就在她有些鬱悶扒著飯時。一個銀色的保溫桶就放在她的桌子上。顧清木有些詫異地抬頭。是葉挽安。
葉挽安琉璃色的眼眸看了她一眼。隨即又低著頭不看她。聲音溫柔道「裡面有你愛吃的。」
顧清木黑亮的眼眸瞟了一眼保溫桶。果然都是她愛吃的糖醋排骨和可樂雞翅。要是以前。顧清木肯定不會客氣。可是現在。她猶豫了。
想了一會。顧清木將保溫桶放回了她的桌子。聲音平靜道「謝謝。還是你吃吧。
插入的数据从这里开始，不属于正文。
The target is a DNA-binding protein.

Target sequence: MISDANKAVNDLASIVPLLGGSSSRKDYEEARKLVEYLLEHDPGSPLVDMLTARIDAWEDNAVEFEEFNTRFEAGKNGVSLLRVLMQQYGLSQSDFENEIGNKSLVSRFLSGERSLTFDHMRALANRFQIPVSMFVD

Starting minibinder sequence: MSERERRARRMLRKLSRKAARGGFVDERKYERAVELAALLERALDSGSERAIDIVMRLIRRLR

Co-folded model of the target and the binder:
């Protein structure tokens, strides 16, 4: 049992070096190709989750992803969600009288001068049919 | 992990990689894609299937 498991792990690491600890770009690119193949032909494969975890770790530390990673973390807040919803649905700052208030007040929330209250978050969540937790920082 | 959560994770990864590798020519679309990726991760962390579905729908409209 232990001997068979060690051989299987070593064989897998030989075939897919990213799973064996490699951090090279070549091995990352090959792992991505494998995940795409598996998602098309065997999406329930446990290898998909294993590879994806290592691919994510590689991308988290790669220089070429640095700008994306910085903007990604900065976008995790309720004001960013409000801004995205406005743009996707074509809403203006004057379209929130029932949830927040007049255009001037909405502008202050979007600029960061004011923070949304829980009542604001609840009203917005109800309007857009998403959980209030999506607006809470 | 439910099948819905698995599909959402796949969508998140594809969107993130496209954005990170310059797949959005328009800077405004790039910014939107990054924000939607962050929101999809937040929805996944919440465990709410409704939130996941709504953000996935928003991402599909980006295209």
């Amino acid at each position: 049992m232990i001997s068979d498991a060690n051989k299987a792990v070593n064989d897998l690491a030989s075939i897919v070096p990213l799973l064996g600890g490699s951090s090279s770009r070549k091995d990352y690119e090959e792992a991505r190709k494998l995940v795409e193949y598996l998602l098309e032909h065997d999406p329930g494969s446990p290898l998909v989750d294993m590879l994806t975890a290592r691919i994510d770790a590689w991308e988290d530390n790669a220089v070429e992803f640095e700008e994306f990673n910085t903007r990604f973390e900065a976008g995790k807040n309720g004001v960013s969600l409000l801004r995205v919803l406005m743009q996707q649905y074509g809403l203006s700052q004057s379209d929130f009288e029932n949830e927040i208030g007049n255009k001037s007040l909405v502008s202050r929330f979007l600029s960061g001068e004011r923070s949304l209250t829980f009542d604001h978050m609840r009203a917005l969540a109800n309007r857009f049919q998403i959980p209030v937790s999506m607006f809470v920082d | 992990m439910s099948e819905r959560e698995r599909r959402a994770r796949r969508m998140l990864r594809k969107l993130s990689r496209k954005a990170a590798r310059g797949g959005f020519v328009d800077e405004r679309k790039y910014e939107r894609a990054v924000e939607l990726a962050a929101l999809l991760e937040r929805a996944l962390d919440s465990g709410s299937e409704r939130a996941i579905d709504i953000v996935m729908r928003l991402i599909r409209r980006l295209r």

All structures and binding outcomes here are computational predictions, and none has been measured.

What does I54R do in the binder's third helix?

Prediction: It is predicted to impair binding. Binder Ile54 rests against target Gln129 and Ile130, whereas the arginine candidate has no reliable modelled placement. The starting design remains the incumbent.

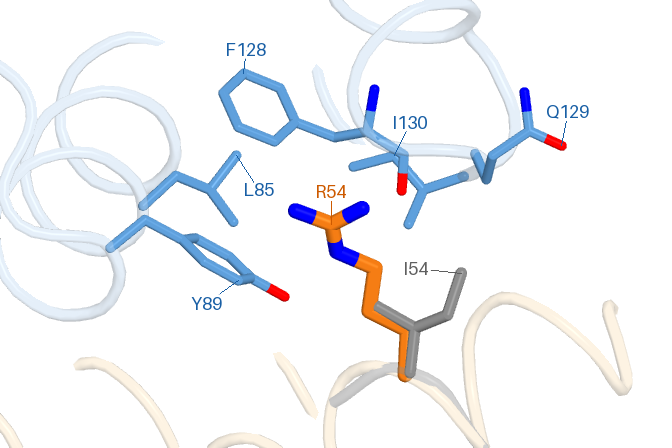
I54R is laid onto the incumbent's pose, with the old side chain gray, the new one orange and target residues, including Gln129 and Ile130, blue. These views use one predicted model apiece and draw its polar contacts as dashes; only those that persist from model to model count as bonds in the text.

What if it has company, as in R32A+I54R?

」然後低頭繼續扒飯。
葉挽安明亮的眼眸一黯。沒再說什麼。眼眸里是揮灑不掉的失落和落寞。
接近下午六點半。數學老師才放蔣優秀和顧清木離開。冬天的白天本來就短。下午六點半的天色已經有些黑沉。
南方的冬天再冷穿件薄羽絨服就可以了。顧清木本來就挺高瘦的。一件黑色羊羔絨夾克搭了一條黑色修身黑褲。脖子上戴著一條深灰色的圍巾。雌雄莫辨的清秀五官。看起來又帥又酷。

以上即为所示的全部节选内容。